2 responses to “Block Windows Activation Technologies (KB971033) – Windows 7”

  1. ZeroDayOne says:

    The best advice at this point is to not install any updates that are problematic. Even if these updates are so-called “security” updates, it doesn’t matter—you are far safer tightening up your system security while you wait for a work-around or fix to the problem update. Sometimes these updates are unnecessary anyway depending upon your system (i.e. – server vs. desktop).

    In the meantime, it would be a good idea to spend some time researching the problem updates further to determine if you really need to apply the update as opposed to simply skipping it and also hiding it within your Windows Update module.

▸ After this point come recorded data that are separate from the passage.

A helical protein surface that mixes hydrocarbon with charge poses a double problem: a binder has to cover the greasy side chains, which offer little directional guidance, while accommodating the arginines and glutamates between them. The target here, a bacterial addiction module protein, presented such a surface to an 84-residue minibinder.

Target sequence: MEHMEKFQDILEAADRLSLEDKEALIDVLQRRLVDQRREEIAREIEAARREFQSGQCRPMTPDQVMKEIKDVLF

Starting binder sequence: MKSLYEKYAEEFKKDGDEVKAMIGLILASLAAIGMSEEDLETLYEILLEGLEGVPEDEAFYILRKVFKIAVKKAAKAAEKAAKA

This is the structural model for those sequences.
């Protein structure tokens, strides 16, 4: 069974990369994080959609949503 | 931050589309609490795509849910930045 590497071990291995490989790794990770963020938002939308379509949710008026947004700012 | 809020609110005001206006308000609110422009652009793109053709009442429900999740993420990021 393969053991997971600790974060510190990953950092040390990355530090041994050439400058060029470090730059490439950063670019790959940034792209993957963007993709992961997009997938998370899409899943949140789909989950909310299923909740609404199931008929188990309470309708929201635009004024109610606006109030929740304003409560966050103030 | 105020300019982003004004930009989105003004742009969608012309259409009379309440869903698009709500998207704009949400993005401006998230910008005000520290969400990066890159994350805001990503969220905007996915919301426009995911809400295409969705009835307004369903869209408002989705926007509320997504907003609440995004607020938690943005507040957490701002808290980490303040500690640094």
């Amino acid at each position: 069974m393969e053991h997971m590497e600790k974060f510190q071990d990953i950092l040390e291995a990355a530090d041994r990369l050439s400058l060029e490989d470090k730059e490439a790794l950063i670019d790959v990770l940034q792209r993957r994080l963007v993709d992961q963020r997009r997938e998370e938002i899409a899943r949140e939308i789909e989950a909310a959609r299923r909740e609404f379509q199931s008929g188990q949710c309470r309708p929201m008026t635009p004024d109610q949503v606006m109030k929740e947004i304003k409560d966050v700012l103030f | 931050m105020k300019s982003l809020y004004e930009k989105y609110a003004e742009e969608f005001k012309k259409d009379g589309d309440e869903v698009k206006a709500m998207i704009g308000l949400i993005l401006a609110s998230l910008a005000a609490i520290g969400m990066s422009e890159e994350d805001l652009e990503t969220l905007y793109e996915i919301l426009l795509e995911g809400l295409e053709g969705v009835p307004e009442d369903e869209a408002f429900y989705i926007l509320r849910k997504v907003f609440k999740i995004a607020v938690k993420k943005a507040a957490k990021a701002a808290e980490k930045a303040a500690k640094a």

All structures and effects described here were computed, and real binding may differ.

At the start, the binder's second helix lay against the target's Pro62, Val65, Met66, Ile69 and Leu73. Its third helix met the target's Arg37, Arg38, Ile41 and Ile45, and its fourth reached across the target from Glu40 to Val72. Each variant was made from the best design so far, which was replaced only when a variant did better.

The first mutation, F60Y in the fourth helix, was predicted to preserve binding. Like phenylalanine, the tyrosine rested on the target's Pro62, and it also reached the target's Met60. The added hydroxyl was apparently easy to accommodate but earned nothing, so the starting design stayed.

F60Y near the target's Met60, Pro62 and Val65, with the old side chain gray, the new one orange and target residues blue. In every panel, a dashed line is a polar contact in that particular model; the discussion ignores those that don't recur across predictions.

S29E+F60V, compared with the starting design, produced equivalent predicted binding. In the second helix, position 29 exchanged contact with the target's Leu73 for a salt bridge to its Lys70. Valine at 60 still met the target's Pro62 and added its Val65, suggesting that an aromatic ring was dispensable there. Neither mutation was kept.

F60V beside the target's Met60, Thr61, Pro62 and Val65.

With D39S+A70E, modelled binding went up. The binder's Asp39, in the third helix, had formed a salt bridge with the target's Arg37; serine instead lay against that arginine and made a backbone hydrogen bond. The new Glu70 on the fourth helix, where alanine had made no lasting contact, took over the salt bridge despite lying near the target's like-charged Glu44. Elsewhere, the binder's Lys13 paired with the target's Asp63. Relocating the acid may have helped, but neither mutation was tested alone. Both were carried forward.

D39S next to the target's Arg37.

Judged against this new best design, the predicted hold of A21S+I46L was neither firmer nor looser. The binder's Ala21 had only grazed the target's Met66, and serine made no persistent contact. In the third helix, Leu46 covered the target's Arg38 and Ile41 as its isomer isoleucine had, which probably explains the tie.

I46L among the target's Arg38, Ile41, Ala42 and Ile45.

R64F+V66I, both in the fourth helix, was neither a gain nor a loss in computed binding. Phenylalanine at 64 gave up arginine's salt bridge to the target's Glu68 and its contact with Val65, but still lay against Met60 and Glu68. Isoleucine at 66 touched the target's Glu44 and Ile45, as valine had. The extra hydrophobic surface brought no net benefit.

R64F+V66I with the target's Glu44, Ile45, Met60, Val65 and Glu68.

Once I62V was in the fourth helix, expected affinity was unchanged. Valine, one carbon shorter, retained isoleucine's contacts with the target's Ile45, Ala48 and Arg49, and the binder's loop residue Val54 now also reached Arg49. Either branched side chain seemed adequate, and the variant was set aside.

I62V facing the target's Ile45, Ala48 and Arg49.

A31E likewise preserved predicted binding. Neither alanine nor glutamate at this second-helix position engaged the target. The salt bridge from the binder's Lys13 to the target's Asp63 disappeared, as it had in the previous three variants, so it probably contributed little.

    After last year’s update roll-out fiasco from Microsoft——-it just makes technical sense nowadays to scrutinize every update from Microsoft. Obviously they’re not too concerned with thorough testing and secure implementation prior to releasing these updates——-for if they were, it logically stands to reason that we would not encounter nearly half as many problems as we have already been exposed to due to Micro-Money’s negligence in this regard.

    To say that Microsoft had no way of anticipating any of the botched updates it pushed last year is like trying to convince people that pigs can fly——-that’s just complete and utter nonsense!

    As long as you have a good system security suite and good supplemental Antispyware/Antimalware software installed and up to date and they’re also properly configured, you don’t have to worry about holding off a little while before installing any questionable updates from Microsoft.

    Trust me——-being scrupulous with Microsoft updates has essentially now become an Windows PC best practice, in order to avert any potential problems caused by these poorly constructed and poorly tested updates.

    It really is amazing how some in IT still live in a Microsoft bubble——-believing that Microsoft does the absolute best they can to ensure that updates are released without problems and when found that Microsoft is quick to resolve the problem——-realistically speaking, that couldn’t be further from the truth, especially when one considers Microsoft’s recent history of update failures, which by the way, caused some very serious system failures across multiple Windows platforms that spanned several months last year with August and September bringing forth the absolute worst of it. And even after Microsoft issued supposed patches for these egregious update errors, a majority of those also flopped and/or caused even more problems.

    Can someone from Microsoft say…”poor management?!”

    To say the very least…that phrase is an understatement…

  2. Hamayun says:

    KB971033 is showing in history of installed updates. But when I go to uninstall this in other menu of windows updates, it is not shown. I have tried to restore the hidden updates, this does not show either. How to remove it from my system as It notify my about ungenuine copy of windows. It wiped my wall paper and leaves the screen black.